Have you ever stopped to think why you personally developed an interest in the outdoor sports? While for some, that interest at least partly comes naturally, for many of us it was due in large part from having mentors – people we looked up to and depended upon who carried a love for the outdoors. Some of my earliest memories are of my father and uncles returning from hunting and fishing trips with talks of their adventure and occasionally with fish or game that I could see and touch. It’s this type of exposure that our youth need if we expect them to carry on our love for our outdoor heritage.

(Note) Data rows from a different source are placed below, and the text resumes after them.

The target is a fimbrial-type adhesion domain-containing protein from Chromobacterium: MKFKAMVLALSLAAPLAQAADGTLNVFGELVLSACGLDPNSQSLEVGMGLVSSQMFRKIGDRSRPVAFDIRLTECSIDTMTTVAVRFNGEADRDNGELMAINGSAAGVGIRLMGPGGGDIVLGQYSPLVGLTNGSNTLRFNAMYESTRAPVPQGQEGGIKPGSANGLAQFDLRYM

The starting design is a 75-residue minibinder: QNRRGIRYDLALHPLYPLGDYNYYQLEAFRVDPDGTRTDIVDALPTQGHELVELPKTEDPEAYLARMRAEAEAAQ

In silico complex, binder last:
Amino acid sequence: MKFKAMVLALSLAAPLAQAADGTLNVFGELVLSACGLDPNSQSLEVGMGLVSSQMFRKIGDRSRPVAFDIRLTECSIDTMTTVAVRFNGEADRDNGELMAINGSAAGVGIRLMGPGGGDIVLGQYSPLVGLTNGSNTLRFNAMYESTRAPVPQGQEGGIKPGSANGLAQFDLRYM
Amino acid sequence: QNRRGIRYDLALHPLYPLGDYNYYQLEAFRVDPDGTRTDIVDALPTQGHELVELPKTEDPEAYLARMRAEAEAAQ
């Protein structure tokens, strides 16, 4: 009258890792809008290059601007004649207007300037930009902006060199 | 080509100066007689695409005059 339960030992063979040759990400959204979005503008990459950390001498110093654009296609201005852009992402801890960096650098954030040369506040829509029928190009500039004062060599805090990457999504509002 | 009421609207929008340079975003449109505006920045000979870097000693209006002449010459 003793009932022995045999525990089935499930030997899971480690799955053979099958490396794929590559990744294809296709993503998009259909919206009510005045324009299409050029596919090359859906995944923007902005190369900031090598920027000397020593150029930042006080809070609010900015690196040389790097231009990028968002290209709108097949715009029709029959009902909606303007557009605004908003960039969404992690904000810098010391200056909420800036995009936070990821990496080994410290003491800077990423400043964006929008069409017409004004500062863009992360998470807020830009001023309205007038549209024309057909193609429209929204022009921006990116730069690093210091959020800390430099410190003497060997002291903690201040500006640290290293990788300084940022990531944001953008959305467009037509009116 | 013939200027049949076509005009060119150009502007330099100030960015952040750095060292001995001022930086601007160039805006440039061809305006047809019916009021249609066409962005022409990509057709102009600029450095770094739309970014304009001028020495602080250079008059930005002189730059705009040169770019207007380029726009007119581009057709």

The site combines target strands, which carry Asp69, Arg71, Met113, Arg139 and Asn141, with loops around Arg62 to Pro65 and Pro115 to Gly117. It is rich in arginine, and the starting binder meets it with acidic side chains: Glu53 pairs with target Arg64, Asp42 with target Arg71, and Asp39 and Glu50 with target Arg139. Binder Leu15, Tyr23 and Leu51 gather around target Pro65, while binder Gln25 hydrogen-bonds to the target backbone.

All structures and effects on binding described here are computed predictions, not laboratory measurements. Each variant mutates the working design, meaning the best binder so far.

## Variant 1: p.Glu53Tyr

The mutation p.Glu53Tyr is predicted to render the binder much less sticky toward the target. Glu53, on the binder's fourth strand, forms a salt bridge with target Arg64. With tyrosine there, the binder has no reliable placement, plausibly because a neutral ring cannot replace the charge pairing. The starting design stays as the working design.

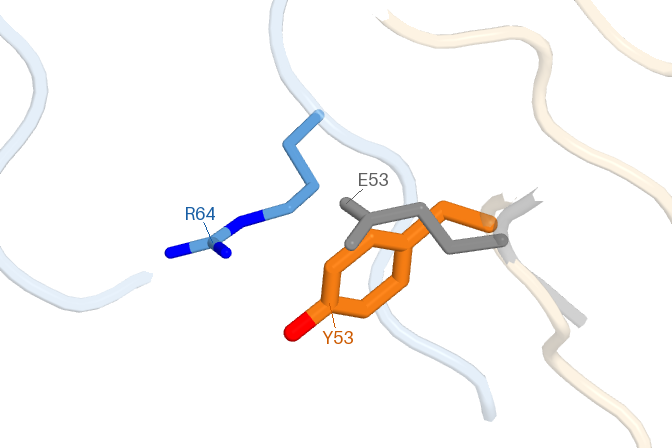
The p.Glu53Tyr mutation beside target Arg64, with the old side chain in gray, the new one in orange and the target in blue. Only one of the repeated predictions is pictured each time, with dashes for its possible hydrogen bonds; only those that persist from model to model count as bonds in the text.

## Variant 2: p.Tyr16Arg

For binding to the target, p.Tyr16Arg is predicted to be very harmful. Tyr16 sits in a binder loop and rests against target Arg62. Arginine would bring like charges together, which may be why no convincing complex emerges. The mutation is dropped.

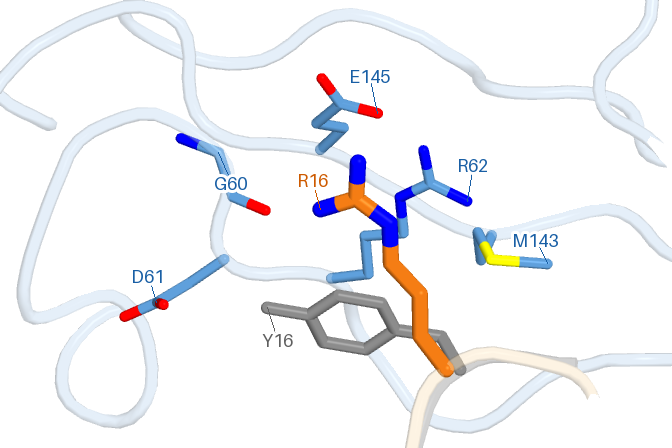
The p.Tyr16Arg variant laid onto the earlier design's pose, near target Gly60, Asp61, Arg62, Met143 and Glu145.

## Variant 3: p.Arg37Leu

Over the years Pennsylvania, like many other states, has developed a number of seasons – both hunting and fishing – with our youth in mind. Here in Pennsylvania youngsters who qualify can hunt species such as squirrels, rabbits, pheasants, deer and turkeys during special youth hunts. They can also pursue trout during a special youth fishing season. With all these ample opportunities, coupled with our regular hunting and fishing seasons, the only thing the youngsters seem to be missing is enough caring adults to mentor them. Isn’t it time you stepped up and took a kid outdoors?

Those of you who know me know that my greatest passion when it comes to hunting is pursuing the ringneck pheasant. While it’s true I enjoy harvesting pheasants myself, I can’t legally even carry a shotgun during my favorite hunt of the season. That hunt is the youth pheasant hunt. My wife and I have been participating in this hunt since its very beginning, first taking our daughter Jamie and then moving on to help introduce other youngsters to this great sport. In all honesty, I can’t remember just how many different youngsters we’ve taken afield, but I’m certainly glad to say that many have gone on to develop what I believe will be a lifetime interest in the outdoors.

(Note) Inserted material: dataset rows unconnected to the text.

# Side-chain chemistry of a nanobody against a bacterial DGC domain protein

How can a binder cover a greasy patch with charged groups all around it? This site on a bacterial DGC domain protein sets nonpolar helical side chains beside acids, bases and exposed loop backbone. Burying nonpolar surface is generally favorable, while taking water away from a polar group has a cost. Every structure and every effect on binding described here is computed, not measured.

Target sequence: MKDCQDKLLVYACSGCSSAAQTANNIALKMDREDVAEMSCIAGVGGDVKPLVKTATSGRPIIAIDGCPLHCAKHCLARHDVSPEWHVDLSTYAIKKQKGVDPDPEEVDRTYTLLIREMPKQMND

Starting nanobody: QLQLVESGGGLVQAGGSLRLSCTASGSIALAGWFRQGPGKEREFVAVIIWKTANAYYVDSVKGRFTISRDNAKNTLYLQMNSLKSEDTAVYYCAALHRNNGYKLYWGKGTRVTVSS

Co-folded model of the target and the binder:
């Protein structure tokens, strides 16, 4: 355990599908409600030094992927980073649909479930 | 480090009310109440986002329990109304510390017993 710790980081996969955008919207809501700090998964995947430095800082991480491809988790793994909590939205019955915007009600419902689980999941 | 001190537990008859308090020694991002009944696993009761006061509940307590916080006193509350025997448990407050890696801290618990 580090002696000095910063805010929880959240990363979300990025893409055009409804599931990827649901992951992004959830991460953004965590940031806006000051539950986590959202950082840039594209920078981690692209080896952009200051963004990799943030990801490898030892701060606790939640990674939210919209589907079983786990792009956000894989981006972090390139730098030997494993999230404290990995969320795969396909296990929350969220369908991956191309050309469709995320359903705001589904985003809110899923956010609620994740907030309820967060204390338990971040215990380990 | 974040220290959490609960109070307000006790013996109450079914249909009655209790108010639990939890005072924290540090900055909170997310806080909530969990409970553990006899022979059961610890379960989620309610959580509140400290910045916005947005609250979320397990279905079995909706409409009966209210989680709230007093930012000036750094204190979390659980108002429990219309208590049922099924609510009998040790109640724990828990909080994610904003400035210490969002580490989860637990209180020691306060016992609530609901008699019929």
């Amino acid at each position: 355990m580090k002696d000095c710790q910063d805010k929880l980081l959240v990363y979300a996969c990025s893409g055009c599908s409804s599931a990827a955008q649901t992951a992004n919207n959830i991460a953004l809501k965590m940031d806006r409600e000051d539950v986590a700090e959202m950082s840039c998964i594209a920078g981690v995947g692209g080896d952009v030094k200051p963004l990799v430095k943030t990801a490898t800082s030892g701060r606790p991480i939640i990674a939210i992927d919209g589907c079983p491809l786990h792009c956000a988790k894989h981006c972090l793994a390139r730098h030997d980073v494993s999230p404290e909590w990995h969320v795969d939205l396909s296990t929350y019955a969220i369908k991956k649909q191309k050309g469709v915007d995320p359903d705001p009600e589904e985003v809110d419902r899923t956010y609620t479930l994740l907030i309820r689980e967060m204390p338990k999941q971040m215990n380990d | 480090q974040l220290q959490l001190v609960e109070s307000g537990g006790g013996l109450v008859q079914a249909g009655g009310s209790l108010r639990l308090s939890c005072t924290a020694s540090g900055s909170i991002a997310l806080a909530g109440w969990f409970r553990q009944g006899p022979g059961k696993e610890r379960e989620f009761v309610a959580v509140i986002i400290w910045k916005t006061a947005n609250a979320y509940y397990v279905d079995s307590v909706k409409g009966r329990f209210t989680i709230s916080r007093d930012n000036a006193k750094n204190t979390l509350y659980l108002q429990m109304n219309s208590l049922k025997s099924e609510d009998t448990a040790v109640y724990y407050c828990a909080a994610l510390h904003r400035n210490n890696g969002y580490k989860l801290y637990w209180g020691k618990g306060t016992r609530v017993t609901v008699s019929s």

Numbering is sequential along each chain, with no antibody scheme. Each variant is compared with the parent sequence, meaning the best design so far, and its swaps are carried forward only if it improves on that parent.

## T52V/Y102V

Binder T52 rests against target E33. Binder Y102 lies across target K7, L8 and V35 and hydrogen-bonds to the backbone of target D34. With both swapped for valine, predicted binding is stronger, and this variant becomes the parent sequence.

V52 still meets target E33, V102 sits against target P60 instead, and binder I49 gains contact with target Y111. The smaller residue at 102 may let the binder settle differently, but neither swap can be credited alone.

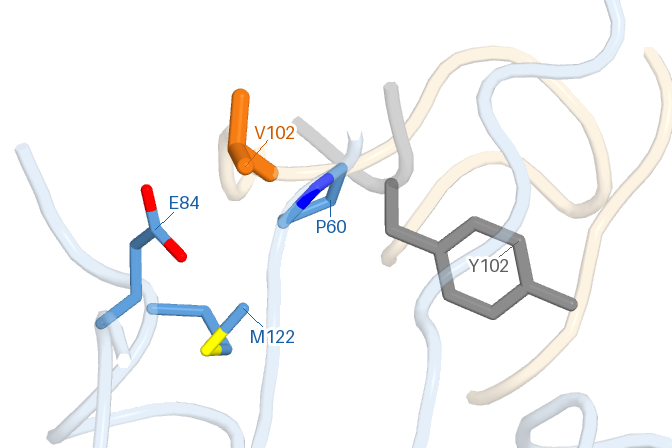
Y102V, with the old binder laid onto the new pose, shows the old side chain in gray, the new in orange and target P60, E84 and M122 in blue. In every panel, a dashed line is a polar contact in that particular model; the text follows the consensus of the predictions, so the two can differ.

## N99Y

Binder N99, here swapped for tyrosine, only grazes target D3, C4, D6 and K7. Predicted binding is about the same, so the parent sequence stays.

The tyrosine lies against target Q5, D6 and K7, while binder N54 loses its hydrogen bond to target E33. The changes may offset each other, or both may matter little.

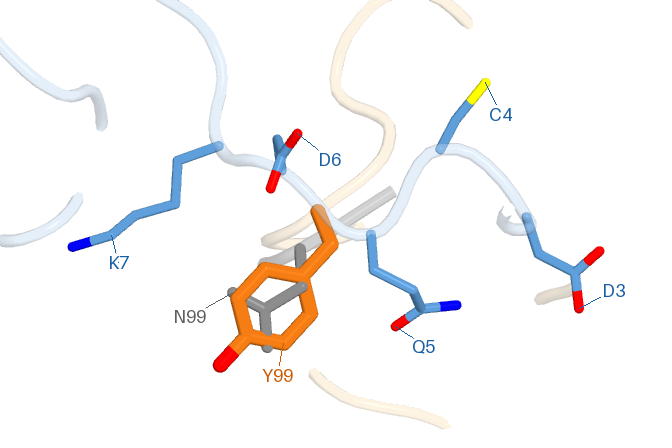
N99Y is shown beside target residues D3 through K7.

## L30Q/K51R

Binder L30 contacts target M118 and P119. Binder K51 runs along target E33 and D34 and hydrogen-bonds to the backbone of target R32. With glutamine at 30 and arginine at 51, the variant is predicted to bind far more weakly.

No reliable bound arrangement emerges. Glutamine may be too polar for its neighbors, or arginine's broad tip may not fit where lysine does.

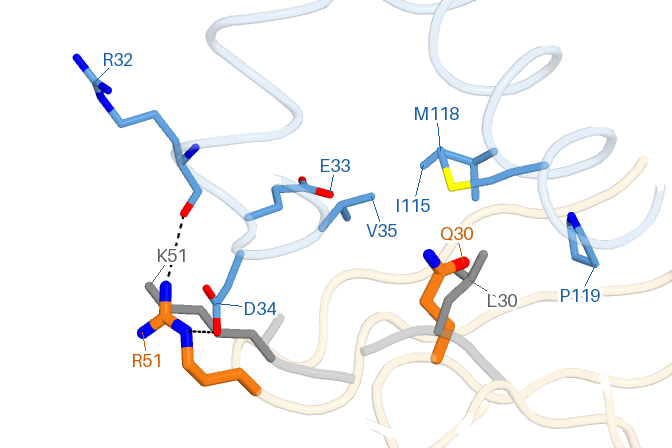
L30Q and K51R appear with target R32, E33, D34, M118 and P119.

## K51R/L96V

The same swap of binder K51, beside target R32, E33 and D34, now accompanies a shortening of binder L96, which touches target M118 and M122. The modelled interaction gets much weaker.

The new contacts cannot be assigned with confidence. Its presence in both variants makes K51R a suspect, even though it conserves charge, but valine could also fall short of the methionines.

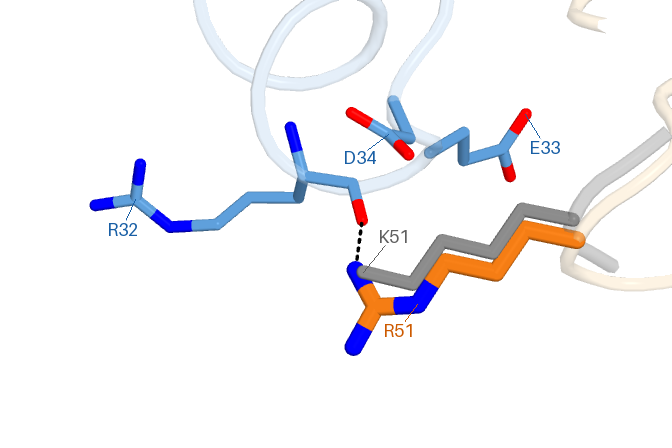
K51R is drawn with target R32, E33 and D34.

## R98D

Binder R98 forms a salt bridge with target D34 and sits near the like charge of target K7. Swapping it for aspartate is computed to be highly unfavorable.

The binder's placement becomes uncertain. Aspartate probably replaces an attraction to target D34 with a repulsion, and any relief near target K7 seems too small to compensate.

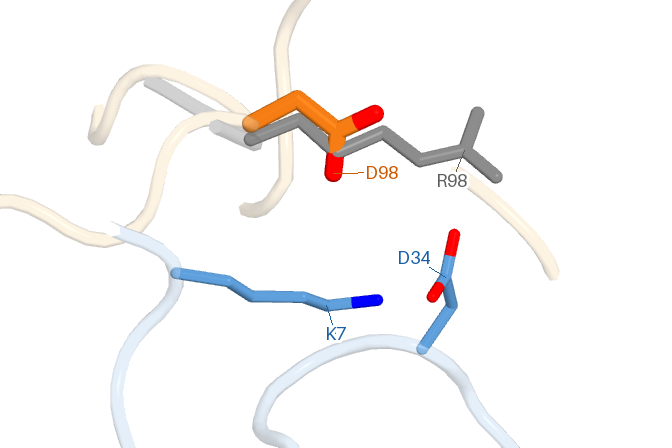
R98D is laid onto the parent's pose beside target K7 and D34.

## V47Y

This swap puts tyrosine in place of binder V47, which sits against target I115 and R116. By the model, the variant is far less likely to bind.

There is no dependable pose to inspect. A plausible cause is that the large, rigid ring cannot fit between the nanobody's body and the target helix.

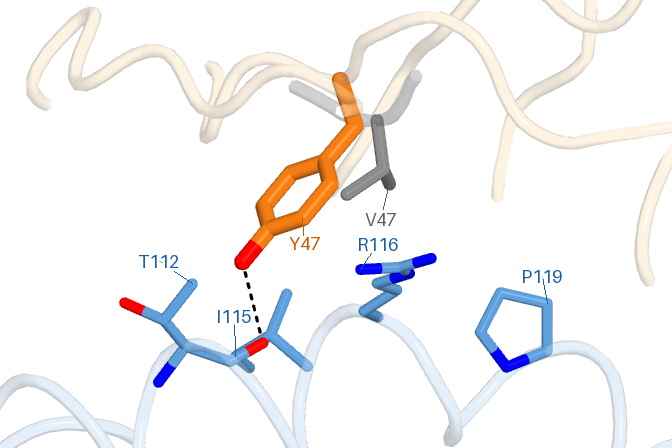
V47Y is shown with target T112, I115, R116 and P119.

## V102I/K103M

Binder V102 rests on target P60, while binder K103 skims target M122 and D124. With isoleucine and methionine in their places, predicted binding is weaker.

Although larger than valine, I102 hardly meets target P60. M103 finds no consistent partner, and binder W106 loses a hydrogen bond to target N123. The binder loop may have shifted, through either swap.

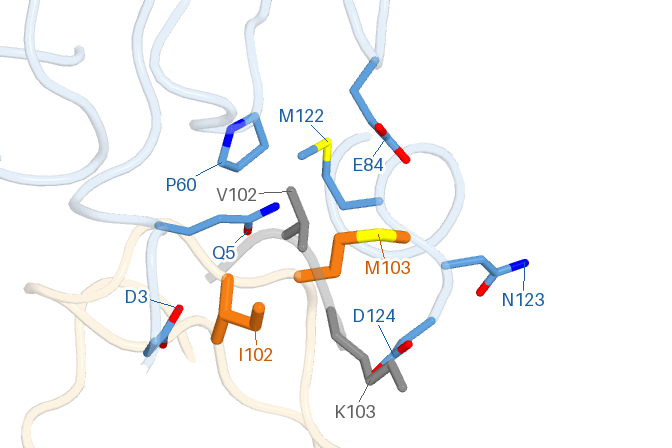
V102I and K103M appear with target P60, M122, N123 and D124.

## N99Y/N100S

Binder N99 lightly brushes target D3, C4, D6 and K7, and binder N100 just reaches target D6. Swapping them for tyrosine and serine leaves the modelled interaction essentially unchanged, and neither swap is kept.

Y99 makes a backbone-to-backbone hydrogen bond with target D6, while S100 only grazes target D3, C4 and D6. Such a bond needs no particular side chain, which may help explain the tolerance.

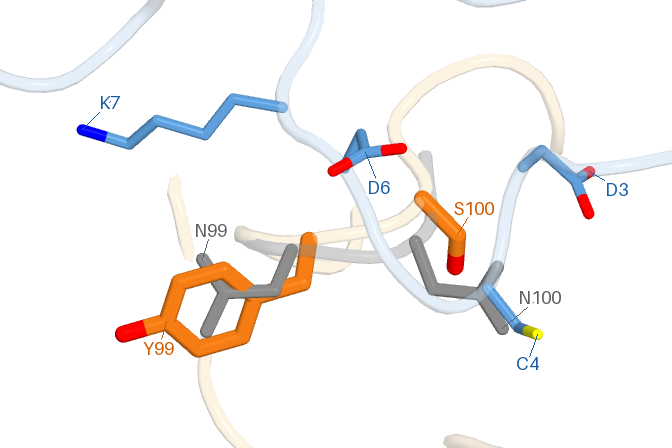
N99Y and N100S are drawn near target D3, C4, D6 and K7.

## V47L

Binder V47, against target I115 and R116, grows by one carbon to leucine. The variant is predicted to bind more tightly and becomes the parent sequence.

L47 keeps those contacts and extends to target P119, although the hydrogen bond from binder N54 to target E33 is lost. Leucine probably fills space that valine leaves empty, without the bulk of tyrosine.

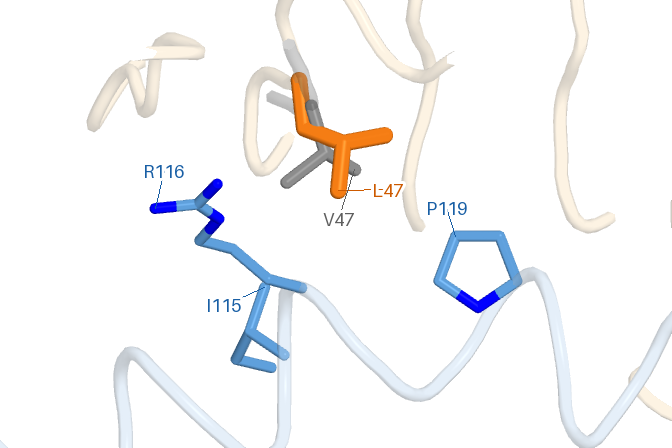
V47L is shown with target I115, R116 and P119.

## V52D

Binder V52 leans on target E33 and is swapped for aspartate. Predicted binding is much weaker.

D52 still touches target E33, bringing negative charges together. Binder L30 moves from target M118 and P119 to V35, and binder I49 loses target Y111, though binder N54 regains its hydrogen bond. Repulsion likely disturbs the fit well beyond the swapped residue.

This year’s youth pheasant hunt will begin Saturday and run through Oct. 19. As long as this old timer’s legs hold out and my beloved bird dog Jack is up to it, we are planning on once again heading afield in hopes of watching a young man that we hunted with last season continue to grow as an outdoor enthusiast.

Whether you hunt, fish, trap, or simply enjoy spending time studying nature, try passing that interest along to our youth. Soon our generation will pass and the next will be in charge of protecting this old world. Wouldn’t you rest better knowing that job will fall into the hands of someone who understands and appreciates the outdoors and isn’t simply interested in dollars and cents? I know I would.

Larry Hendricks is an avid outdoorsman from Union County.